─── Task input

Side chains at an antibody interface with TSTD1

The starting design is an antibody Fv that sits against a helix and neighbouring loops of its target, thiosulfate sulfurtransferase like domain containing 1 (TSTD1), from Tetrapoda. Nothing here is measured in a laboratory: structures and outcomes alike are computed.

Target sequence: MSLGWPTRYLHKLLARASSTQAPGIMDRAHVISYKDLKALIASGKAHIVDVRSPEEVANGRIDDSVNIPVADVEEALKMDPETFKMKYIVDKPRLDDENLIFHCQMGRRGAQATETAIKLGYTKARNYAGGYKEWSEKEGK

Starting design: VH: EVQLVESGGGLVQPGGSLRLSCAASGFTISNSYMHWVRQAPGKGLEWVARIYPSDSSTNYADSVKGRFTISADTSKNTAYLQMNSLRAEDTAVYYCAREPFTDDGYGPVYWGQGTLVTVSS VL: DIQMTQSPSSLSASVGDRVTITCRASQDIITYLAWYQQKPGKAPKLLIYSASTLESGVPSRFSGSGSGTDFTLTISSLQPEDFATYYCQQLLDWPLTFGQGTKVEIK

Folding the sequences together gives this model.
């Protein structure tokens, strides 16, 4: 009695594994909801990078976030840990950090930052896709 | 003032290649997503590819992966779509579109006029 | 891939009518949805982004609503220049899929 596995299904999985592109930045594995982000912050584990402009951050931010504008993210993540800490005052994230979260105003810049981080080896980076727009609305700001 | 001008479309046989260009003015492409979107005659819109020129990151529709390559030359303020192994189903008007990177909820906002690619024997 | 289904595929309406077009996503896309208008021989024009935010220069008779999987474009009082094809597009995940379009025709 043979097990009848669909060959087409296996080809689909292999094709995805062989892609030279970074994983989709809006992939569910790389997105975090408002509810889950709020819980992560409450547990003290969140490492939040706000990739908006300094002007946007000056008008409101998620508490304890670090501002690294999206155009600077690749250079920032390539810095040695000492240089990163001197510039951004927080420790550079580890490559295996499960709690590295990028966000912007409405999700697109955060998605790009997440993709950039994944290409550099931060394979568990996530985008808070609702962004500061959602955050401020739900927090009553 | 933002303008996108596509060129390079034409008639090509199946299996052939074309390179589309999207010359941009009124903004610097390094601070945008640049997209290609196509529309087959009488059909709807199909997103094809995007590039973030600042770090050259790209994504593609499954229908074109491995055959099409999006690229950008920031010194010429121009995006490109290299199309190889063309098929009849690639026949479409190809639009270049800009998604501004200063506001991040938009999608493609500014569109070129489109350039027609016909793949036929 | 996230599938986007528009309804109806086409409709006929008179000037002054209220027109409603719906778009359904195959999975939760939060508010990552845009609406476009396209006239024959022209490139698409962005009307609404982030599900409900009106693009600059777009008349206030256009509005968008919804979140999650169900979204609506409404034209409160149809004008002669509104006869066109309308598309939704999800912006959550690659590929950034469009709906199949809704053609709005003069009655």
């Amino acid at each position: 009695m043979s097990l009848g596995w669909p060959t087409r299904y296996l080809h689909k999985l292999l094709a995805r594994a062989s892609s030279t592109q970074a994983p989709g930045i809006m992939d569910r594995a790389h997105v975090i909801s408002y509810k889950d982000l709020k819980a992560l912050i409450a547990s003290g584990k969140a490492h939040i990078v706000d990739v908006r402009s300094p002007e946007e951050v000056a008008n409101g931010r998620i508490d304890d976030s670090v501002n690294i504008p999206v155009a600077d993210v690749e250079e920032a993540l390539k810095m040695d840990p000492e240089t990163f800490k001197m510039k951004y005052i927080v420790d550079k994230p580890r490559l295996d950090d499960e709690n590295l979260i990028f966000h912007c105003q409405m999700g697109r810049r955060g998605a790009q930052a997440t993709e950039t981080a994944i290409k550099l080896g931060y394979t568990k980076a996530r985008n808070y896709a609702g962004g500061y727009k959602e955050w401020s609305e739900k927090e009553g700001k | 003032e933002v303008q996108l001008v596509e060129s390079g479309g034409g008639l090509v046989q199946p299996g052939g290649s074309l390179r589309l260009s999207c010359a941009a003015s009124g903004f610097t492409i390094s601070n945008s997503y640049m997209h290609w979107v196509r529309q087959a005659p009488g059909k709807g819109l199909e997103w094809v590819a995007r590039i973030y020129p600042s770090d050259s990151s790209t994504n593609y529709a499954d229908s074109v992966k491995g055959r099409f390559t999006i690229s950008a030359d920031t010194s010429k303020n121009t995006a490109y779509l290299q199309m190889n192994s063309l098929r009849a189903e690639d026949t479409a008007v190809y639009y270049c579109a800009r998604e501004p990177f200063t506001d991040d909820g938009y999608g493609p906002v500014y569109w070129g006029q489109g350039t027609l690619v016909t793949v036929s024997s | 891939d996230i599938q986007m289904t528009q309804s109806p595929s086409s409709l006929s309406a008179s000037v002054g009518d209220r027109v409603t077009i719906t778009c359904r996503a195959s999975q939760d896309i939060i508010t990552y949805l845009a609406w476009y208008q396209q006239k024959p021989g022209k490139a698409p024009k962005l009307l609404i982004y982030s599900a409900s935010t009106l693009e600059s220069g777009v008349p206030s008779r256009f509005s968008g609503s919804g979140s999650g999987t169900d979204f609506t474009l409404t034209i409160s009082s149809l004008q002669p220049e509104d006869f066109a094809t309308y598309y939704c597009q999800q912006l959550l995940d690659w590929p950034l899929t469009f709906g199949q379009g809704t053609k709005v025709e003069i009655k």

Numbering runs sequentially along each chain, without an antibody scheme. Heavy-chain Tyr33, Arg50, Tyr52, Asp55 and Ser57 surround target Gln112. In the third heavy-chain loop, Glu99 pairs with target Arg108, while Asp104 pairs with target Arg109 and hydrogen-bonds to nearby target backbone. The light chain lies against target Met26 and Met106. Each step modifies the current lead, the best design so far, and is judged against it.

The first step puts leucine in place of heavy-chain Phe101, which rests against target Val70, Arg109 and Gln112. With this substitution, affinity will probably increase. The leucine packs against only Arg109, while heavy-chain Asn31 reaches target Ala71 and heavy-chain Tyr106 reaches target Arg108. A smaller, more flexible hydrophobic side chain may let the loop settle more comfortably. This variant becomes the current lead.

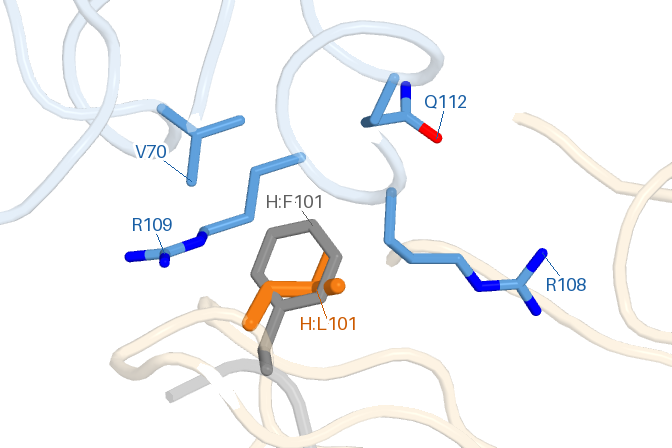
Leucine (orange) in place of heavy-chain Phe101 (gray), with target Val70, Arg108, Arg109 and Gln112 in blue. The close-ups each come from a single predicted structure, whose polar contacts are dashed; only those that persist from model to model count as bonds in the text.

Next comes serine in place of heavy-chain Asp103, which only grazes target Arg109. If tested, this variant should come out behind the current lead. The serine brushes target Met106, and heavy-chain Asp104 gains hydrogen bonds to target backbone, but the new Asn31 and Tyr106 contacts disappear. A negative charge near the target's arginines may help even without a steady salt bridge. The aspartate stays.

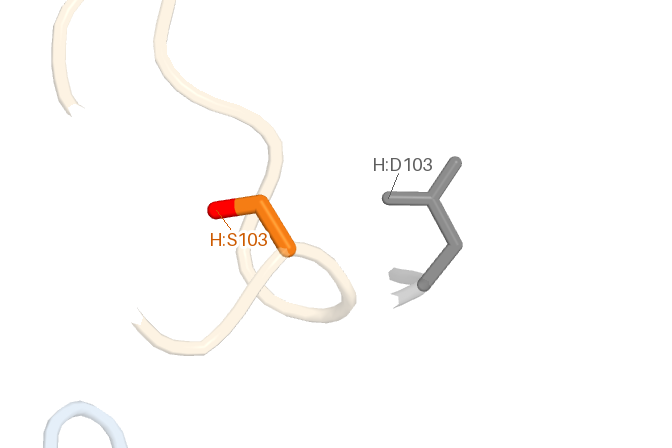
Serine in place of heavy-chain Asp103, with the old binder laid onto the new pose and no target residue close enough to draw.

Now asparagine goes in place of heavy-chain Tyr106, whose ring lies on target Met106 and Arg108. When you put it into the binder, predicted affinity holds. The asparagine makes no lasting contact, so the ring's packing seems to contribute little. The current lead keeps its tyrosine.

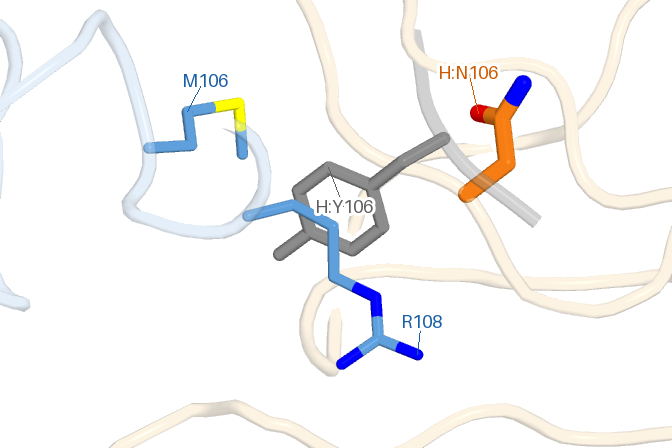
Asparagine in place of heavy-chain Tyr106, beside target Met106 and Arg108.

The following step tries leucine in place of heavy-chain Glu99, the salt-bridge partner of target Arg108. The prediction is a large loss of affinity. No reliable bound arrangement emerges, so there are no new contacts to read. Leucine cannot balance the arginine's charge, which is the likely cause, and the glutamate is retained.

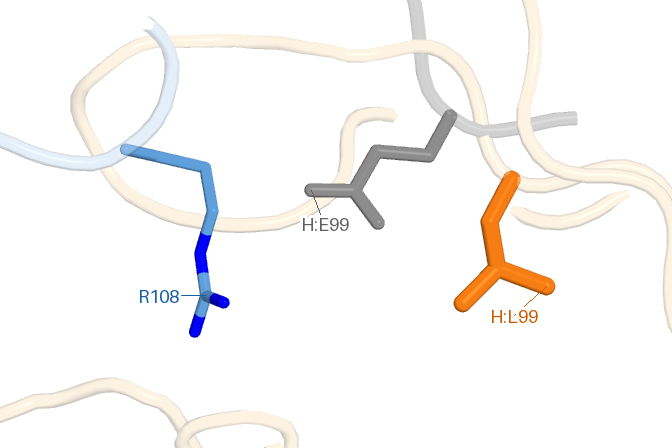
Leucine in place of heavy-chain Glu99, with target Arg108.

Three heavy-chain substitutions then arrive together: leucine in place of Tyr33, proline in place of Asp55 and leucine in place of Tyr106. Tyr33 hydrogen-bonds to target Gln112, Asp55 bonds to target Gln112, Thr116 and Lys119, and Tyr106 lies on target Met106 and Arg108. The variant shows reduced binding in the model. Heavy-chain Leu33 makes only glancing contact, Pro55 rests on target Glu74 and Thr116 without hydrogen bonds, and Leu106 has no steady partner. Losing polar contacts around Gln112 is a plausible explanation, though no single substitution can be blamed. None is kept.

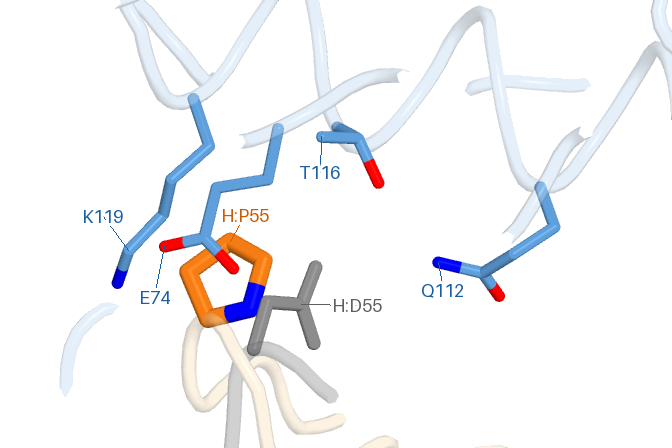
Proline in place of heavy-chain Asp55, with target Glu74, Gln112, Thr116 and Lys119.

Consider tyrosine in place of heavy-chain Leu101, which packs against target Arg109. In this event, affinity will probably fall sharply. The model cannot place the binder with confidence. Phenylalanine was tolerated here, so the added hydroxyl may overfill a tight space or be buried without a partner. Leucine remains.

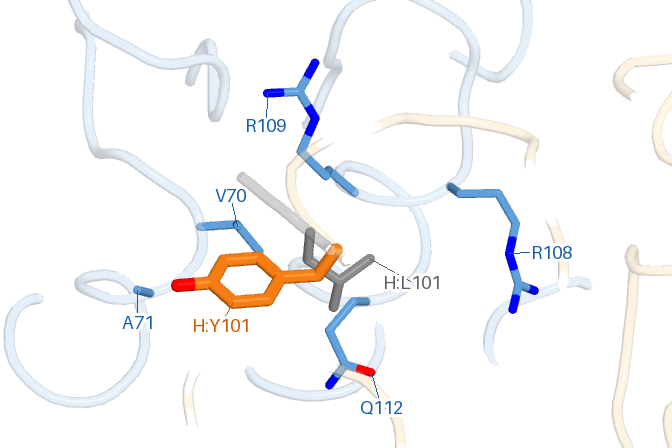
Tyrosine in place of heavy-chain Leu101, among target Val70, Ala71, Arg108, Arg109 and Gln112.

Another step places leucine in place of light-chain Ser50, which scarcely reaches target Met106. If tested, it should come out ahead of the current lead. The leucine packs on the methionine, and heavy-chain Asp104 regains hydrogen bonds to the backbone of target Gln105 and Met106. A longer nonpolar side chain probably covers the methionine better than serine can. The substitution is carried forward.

──────

Work instruction ->
In the entries above, which lines hold the word "that"? Copy them out.

Result of this exercise ->
The starting design is an antibody Fv that sits against a helix and neighbouring loops of its target, thiosulfate sulfurtransferase like domain containing 1 (TSTD1), from Tetrapoda. Nothing here is measured in a laboratory: structures and outcomes alike are computed.
Leucine (orange) in place of heavy-chain Phe101 (gray), with target Val70, Arg108, Arg109 and Gln112 in blue. The close-ups each come from a single predicted structure, whose polar contacts are dashed; only those that persist from model to model count as bonds in the text.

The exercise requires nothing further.